O jovem devil hunter se virou a direção da voz e encontrou Dante segurando um copo com água:

—Minha mãe não voltou. - Nero respondeu voltando a olhar a rua.

—Suponho que ela ainda esteja com o Vergil.

—Eles não deveriam ter voltado juntos?

—Devem ter muita coisa para resolverem. Aquele idiota deixou claro pra mim que ainda gosta dela. - Dante sentou no sofá marrom escuro que ocupava a sala. - Ela provavelmente vai ajudar o Vergil a encontrar sua humanidade.

—Só que ela também esta precisando de ajuda. - Nero cerrou os punhos. - Se ele fizer qualquer besteira que a magoe, pode ser tarde demais…

—Do que esta falando?

—Ela esta sofrendo com a depressão e alcoolismo.
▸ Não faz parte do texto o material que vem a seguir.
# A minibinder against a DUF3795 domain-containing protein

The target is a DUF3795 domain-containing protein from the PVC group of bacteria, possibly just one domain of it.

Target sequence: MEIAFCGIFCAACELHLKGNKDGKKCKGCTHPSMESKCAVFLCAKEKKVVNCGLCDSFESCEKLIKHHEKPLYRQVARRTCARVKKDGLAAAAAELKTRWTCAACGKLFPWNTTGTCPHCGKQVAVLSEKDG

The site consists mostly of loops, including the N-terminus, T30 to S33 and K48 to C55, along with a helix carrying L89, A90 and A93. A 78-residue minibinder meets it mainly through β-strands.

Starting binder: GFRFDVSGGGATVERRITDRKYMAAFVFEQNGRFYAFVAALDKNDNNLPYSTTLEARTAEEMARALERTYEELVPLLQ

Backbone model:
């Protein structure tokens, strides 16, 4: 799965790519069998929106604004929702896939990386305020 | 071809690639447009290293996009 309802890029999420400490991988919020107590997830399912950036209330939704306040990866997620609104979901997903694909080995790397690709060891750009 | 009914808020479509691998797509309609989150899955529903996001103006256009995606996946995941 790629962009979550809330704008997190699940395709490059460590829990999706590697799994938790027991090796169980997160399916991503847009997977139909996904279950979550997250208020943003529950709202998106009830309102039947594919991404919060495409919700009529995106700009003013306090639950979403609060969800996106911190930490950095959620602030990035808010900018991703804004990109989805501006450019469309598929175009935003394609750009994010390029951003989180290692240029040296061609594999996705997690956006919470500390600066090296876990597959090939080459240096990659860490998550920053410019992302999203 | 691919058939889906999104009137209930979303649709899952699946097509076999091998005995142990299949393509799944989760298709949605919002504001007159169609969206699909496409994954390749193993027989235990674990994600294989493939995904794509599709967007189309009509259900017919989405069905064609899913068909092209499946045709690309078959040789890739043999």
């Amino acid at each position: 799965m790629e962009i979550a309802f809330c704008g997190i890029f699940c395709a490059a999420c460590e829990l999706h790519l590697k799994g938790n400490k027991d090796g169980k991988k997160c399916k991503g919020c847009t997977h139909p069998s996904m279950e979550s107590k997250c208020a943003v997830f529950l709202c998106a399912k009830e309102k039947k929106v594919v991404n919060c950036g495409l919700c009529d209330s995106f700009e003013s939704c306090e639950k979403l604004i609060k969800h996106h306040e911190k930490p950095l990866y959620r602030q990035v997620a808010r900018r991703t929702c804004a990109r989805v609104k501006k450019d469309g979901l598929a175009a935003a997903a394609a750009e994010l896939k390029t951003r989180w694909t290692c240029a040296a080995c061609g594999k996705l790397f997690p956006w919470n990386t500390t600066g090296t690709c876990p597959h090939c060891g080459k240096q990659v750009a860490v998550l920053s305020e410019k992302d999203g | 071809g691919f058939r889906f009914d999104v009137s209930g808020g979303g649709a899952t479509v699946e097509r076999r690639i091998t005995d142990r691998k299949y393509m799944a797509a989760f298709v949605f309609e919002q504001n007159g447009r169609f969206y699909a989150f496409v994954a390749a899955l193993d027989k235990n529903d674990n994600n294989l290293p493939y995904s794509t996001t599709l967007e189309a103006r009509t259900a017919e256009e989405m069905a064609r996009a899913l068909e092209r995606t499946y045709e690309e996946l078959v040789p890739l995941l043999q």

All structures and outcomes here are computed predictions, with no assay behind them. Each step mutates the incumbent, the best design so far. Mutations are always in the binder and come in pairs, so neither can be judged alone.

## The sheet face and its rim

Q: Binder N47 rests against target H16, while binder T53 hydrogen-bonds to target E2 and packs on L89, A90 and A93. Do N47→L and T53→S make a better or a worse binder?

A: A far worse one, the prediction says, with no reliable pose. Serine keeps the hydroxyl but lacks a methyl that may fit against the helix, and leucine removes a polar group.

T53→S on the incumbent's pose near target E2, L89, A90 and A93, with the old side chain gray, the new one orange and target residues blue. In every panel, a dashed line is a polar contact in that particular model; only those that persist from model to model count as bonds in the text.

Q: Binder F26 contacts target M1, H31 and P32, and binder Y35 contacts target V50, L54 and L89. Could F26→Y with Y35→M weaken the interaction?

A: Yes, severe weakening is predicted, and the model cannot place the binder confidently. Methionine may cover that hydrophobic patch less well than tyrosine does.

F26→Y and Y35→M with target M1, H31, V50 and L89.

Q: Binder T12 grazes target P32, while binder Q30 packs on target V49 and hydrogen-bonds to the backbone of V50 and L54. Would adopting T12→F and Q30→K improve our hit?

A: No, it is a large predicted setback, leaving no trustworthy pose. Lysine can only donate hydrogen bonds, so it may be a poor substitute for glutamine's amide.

Eu estou tentando ajudá - la, é a minha mãe, e cara, todos os dias que passamos juntos ela tem se mostrado uma pessoa incrível e eu quero muito que ela fique bem, mas...ela só dorme com remédios fortes, toma remédios para ficar bem e quando nada disso ajuda, ela bebe muito…

—Dizem que todo reino tem seu lado podre.

—Ela esta morrendo por causa disso… - Nero tinha um olhar triste.

—Olha garoto, eu não sou bom nessas coisas, mas se você quer mesmo vê - la bem, faça por onde isso ocorra. - Dante tomou a água que havia trazido consigo. - Eu vou dar um jeito de te ajudar, ou aquele idiota do Vergil vai fazer merda para piorar as coisas.

—Obrigado Dante. A Kirye também esta ajudando, mas quanto mais ajuda melhor. Agora já imagino o quanto a Scarlet vai ficar chateada quando souber que a minha mãe passou a noite fora com o Vergil…

—Scarlet?

—É a empresária e namorada da minha mãe. Se bem que acho que ela já deve estar chateada pelo que a minha mãe fez.

—Uau, que informação pesada essa! - Dante falou surpreso. - Quer dizer que a minha cantora favorita é gay?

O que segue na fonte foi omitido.